Aim of the exercise
From the entries below, output the line with "The starting design" and each following line up to and including the line with "structure tokens, strides", exactly as written.

Given records
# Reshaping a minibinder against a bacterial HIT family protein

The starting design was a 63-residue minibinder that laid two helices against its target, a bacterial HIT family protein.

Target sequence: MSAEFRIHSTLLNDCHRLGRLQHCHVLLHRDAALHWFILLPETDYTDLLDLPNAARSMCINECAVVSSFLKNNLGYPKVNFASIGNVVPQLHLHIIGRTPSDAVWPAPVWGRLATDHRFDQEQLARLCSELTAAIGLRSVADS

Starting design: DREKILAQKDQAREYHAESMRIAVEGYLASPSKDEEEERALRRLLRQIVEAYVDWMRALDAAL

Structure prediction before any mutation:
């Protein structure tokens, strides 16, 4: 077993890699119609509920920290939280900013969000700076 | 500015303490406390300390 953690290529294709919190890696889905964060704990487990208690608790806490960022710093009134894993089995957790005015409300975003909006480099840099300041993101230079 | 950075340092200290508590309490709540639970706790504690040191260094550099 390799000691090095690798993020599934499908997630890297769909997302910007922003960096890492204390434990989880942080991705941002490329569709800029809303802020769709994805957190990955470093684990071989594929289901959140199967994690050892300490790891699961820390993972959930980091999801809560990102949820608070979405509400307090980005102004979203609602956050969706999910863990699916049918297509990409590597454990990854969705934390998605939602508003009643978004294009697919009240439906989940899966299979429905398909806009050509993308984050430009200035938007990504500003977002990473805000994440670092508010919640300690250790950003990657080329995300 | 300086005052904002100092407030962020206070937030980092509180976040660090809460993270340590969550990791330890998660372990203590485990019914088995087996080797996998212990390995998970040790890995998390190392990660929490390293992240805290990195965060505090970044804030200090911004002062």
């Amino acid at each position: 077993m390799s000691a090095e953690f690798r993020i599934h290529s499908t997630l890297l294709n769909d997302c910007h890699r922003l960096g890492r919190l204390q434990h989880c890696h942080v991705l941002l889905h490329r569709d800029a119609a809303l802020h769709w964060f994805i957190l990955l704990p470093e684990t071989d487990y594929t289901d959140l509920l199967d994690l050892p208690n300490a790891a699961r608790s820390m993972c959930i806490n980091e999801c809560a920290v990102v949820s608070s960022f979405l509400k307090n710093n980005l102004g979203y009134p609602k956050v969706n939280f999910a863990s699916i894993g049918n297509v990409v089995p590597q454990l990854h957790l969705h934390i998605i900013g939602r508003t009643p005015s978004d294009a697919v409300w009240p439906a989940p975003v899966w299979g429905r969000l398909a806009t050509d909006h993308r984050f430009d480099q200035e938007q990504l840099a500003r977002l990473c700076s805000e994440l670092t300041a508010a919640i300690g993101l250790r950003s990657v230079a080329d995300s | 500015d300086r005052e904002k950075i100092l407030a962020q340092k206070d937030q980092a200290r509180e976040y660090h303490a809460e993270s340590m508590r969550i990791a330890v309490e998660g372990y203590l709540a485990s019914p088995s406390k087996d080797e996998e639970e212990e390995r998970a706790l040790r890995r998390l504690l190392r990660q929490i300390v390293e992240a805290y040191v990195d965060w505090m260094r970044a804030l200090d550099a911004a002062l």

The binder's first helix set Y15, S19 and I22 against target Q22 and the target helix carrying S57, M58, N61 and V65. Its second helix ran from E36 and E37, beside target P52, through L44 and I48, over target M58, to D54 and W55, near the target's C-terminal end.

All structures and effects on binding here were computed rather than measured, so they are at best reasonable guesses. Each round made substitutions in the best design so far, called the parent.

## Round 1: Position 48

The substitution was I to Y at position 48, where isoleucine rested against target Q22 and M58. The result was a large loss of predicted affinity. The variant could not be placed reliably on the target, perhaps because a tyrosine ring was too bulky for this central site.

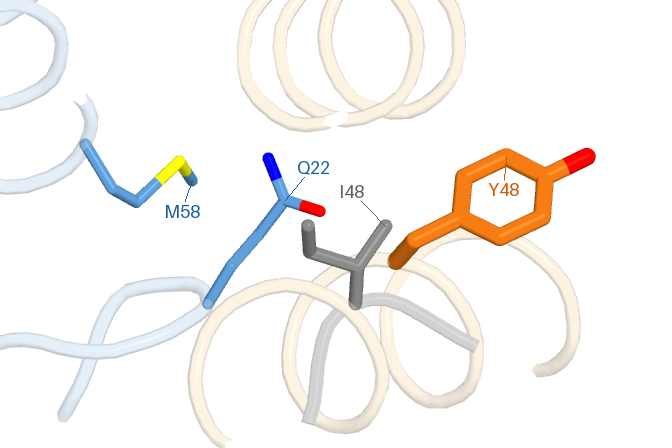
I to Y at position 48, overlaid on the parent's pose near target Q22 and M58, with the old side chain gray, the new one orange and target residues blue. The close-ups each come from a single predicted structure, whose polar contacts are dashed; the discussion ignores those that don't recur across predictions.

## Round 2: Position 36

Answer for this exercise
The starting design was a 63-residue minibinder that laid two helices against its target, a bacterial HIT family protein.

Target sequence: MSAEFRIHSTLLNDCHRLGRLQHCHVLLHRDAALHWFILLPETDYTDLLDLPNAARSMCINECAVVSSFLKNNLGYPKVNFASIGNVVPQLHLHIIGRTPSDAVWPAPVWGRLATDHRFDQEQLARLCSELTAAIGLRSVADS

Starting design: DREKILAQKDQAREYHAESMRIAVEGYLASPSKDEEEERALRRLLRQIVEAYVDWMRALDAAL

Structure prediction before any mutation:
């Protein structure tokens, strides 16, 4: 077993890699119609509920920290939280900013969000700076 | 500015303490406390300390 953690290529294709919190890696889905964060704990487990208690608790806490960022710093009134894993089995957790005015409300975003909006480099840099300041993101230079 | 950075340092200290508590309490709540639970706790504690040191260094550099 390799000691090095690798993020599934499908997630890297769909997302910007922003960096890492204390434990989880942080991705941002490329569709800029809303802020769709994805957190990955470093684990071989594929289901959140199967994690050892300490790891699961820390993972959930980091999801809560990102949820608070979405509400307090980005102004979203609602956050969706999910863990699916049918297509990409590597454990990854969705934390998605939602508003009643978004294009697919009240439906989940899966299979429905398909806009050509993308984050430009200035938007990504500003977002990473805000994440670092508010919640300690250790950003990657080329995300 | 300086005052904002100092407030962020206070937030980092509180976040660090809460993270340590969550990791330890998660372990203590485990019914088995087996080797996998212990390995998970040790890995998390190392990660929490390293992240805290990195965060505090970044804030200090911004002062």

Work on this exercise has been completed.